Honestly I don’t think there are any good intentions behind this because, to be honest with ourselves we all know the kind of victimisation and intimidation when it comes to the issue of anything ‘force’ in Nigeria to others. We are not mature enough to handle such and I don’t think it is necessary in this our field as far as I am concerned.”

Another driver, Osemhen said: “I think it’s early to come with a task force while we are still trying to gain good balance. Although it depends on the roles and duties we intend to assign to them.”

Responding to this, the AUATON Lagos PRO pointed out that some key roles and duties of the Lagos State task force include representing the concerns, needs, and demands of the union members to the management or relevant stakeholders by acting as a voice for the members to ensure their interests are taken into account during negotiations or discussions.

Narrating the story of a member who was arrested and exploited by officers of the Lagos State Traffic Management Authority (LASTMA)  and how the force was able to get him out of the situation, Iwindoye also said the force would be responsible for negotiating and bargaining with the authorities on behalf of the union members and strive to achieve favourable terms for them.

He also noted that the force is tasked with identifying and solving issues faced by the union members, analyzing problems related to workplace conditions, discrimination, safety, or any other concerns raised by the members, and working towards finding effective solutions and implementing necessary changes.

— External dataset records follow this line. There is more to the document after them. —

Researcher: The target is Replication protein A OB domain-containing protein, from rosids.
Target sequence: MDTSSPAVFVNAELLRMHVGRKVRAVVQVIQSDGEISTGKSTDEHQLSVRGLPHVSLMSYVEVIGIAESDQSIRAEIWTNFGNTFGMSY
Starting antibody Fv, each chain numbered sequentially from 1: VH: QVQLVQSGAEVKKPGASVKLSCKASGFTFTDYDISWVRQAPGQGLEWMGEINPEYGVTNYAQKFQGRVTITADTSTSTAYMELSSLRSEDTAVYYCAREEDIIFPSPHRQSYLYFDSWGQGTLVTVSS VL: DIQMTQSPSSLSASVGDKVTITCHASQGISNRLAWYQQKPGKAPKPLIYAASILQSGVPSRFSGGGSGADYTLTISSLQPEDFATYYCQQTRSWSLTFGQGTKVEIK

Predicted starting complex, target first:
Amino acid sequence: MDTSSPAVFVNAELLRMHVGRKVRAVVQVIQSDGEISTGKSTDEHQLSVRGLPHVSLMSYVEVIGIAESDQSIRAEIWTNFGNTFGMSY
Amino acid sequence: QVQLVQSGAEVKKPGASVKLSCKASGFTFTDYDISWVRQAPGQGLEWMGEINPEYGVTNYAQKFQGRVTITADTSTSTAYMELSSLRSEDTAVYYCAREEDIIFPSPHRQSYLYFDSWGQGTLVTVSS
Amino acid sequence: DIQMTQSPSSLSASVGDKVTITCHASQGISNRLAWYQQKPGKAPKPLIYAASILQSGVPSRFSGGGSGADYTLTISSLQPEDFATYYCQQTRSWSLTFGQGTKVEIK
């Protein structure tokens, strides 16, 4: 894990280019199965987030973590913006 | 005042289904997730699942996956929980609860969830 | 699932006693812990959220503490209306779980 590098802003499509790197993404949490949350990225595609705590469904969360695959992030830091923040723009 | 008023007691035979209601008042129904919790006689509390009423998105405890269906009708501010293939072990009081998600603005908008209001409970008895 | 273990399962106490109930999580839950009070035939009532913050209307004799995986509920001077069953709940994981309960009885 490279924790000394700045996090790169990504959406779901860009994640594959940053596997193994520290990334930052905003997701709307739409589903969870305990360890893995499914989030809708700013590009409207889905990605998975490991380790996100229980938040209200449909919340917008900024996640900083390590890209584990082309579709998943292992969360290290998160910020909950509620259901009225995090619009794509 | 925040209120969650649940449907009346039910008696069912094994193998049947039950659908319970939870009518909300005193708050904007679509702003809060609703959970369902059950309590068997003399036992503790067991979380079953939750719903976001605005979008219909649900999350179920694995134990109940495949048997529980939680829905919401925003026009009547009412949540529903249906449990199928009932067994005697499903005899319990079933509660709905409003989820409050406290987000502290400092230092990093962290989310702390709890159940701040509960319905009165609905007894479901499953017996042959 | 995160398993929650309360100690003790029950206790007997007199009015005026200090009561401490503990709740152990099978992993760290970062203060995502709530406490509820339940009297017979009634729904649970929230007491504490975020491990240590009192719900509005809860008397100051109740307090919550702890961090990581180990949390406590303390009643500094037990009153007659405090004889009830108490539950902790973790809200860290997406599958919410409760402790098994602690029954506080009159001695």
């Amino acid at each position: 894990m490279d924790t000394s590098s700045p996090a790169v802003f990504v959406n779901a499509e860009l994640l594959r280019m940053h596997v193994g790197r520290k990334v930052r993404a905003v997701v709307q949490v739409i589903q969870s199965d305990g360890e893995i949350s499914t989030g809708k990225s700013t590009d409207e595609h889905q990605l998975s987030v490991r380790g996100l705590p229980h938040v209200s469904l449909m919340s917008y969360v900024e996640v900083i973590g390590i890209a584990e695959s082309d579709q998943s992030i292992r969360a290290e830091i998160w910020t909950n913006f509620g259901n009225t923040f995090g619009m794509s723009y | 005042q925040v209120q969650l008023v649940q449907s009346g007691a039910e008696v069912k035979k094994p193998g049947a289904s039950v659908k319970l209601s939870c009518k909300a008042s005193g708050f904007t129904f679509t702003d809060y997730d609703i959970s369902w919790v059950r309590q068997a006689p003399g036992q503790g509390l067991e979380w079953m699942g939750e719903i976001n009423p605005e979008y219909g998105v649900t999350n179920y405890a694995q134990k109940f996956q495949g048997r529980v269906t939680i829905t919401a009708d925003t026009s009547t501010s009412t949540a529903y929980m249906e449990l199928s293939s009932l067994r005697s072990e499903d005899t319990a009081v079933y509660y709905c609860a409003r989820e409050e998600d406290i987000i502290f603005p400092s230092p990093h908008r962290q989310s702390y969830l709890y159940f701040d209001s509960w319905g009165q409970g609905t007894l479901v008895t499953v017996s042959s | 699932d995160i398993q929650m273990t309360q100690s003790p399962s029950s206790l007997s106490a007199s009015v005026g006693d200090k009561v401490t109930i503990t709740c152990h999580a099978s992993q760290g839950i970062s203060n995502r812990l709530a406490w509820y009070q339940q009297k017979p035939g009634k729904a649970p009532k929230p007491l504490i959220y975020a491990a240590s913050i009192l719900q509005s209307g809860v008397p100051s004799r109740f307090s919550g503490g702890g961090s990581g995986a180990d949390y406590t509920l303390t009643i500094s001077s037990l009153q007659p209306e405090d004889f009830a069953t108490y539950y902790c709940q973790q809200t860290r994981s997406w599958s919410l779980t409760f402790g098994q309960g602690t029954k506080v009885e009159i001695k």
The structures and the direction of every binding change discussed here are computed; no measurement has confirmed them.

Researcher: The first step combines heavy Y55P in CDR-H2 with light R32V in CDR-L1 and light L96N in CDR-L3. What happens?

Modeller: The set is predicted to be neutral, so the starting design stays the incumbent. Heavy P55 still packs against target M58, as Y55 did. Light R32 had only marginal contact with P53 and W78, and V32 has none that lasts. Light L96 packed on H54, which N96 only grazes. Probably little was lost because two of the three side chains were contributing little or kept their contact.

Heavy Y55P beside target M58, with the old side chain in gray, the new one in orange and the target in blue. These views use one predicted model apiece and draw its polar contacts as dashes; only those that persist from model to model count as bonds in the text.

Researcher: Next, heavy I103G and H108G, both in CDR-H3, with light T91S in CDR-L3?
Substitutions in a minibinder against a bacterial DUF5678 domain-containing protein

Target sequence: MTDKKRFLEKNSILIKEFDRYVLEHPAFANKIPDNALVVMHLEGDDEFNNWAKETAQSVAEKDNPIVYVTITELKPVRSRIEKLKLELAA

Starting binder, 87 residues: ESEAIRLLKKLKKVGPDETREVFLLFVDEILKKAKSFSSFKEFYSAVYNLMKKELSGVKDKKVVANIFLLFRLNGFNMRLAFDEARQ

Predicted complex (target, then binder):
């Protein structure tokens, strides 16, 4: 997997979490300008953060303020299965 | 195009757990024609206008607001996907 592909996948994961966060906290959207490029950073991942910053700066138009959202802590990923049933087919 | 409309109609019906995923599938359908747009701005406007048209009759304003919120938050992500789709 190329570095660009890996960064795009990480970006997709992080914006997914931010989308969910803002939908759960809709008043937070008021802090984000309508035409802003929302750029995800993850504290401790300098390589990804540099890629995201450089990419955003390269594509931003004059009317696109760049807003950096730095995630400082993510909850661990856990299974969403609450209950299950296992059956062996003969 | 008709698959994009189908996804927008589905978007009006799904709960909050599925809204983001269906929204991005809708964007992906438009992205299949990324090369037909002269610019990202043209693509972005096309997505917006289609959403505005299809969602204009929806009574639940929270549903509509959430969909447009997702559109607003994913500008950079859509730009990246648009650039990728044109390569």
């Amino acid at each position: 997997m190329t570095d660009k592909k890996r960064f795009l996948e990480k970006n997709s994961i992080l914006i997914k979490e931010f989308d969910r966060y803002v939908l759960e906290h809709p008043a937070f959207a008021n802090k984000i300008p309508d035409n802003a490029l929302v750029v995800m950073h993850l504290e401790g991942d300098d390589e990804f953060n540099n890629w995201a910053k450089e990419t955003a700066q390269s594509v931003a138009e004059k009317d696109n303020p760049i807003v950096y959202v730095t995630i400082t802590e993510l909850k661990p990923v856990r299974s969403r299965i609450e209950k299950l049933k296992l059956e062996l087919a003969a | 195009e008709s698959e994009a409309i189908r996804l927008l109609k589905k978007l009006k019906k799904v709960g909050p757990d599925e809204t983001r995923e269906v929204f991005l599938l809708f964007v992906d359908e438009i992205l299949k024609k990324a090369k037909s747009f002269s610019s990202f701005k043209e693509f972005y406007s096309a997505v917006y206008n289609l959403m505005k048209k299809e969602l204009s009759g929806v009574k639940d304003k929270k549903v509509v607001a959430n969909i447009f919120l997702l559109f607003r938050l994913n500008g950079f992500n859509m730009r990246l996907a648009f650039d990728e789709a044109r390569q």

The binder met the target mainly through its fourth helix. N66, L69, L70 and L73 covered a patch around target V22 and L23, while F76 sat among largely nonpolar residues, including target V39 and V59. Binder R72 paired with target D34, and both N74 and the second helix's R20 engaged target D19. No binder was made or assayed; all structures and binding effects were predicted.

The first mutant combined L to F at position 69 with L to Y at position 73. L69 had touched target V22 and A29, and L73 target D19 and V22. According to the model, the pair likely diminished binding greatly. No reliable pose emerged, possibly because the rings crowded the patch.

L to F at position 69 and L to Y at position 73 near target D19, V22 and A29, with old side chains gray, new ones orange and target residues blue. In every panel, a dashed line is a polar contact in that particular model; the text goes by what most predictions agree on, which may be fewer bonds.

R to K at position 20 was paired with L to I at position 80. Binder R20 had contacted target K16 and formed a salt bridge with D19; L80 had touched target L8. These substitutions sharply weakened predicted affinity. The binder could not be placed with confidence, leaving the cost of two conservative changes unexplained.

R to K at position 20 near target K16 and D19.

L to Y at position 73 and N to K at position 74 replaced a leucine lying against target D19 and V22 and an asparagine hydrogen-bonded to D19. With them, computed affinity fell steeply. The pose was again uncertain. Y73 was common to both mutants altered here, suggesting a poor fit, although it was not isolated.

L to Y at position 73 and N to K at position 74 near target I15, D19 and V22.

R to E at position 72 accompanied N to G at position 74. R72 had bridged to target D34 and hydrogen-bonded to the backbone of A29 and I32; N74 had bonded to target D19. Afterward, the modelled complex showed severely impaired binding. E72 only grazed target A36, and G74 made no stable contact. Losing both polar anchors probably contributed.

A motorcycle association task force

The enforcement body also engages in outreach activities to recruit new members, raise awareness, and build solidarity within the App-based workforce. It also participates in the development and review of union policies and procedures while contributing its expertise and insights to ensure that the policies reflect the interests and values of the union members.

Ultimately, they also monitor the implementation of these road users’ policies to ensure compliance while organising workshops, training sessions, or informational campaigns to enhance the members’ understanding of their rights, responsibilities, and benefits of union membership. This, the union believes, helps in building a strong and informed membership base.